Records from a collection:
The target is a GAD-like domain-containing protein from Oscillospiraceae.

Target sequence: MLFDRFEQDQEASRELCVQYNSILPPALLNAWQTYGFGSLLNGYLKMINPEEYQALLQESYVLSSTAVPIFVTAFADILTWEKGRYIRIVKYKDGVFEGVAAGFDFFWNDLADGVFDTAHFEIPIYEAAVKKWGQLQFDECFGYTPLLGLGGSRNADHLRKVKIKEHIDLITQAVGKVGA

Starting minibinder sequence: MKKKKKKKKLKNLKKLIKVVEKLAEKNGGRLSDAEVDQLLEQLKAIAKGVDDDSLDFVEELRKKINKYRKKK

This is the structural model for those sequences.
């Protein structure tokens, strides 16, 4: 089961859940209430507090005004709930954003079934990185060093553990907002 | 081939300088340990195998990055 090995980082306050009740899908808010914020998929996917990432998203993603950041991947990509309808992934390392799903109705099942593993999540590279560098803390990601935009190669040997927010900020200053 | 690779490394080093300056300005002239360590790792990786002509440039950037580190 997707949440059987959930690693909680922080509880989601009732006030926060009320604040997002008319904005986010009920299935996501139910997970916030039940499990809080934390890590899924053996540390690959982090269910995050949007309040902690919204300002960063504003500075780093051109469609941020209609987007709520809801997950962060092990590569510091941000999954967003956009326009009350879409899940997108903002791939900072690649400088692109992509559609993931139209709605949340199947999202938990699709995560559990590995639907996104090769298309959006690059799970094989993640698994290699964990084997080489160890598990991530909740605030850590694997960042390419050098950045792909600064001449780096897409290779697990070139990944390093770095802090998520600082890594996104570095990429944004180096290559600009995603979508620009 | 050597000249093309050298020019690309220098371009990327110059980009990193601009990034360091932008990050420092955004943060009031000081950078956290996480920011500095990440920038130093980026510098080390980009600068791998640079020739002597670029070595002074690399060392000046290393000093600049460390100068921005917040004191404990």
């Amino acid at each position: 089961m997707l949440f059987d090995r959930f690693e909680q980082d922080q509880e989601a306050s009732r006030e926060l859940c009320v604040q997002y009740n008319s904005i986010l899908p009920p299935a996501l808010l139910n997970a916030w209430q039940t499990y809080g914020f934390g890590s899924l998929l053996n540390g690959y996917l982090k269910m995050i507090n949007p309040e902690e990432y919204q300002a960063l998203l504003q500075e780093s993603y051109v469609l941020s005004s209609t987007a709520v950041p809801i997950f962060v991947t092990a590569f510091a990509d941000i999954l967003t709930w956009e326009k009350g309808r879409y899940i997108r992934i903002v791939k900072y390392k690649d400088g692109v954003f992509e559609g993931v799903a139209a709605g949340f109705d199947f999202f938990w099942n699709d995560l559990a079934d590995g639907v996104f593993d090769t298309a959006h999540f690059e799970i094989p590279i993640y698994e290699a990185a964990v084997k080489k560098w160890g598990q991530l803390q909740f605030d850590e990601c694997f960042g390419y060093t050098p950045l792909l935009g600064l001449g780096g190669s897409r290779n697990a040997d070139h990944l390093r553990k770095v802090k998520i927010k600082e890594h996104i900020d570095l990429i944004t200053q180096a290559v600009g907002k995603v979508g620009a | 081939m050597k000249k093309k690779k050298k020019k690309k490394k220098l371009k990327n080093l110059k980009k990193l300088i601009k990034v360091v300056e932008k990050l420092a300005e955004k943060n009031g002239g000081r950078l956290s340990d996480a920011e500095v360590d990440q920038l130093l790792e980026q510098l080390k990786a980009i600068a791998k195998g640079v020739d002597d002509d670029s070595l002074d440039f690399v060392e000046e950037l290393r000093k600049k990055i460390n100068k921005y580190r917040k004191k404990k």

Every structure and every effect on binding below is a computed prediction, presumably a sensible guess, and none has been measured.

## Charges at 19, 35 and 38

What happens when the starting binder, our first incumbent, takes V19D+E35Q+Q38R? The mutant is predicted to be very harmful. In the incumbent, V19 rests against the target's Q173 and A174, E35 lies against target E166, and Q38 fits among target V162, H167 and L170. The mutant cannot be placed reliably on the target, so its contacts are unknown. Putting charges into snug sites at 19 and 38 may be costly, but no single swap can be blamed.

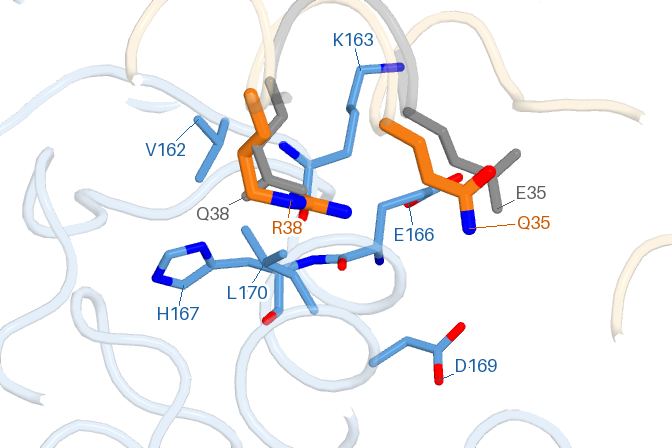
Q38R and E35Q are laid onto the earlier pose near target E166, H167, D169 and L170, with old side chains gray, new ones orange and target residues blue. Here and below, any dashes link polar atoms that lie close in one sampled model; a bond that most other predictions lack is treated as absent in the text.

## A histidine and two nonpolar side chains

TRY IT: Filter on the word "side": copy each matching line from the entries above.

EXERCISE RESULT:
Q38R and E35Q are laid onto the earlier pose near target E166, H167, D169 and L170, with old side chains gray, new ones orange and target residues blue. Here and below, any dashes link polar atoms that lie close in one sampled model; a bond that most other predictions lack is treated as absent in the text.
## A histidine and two nonpolar side chains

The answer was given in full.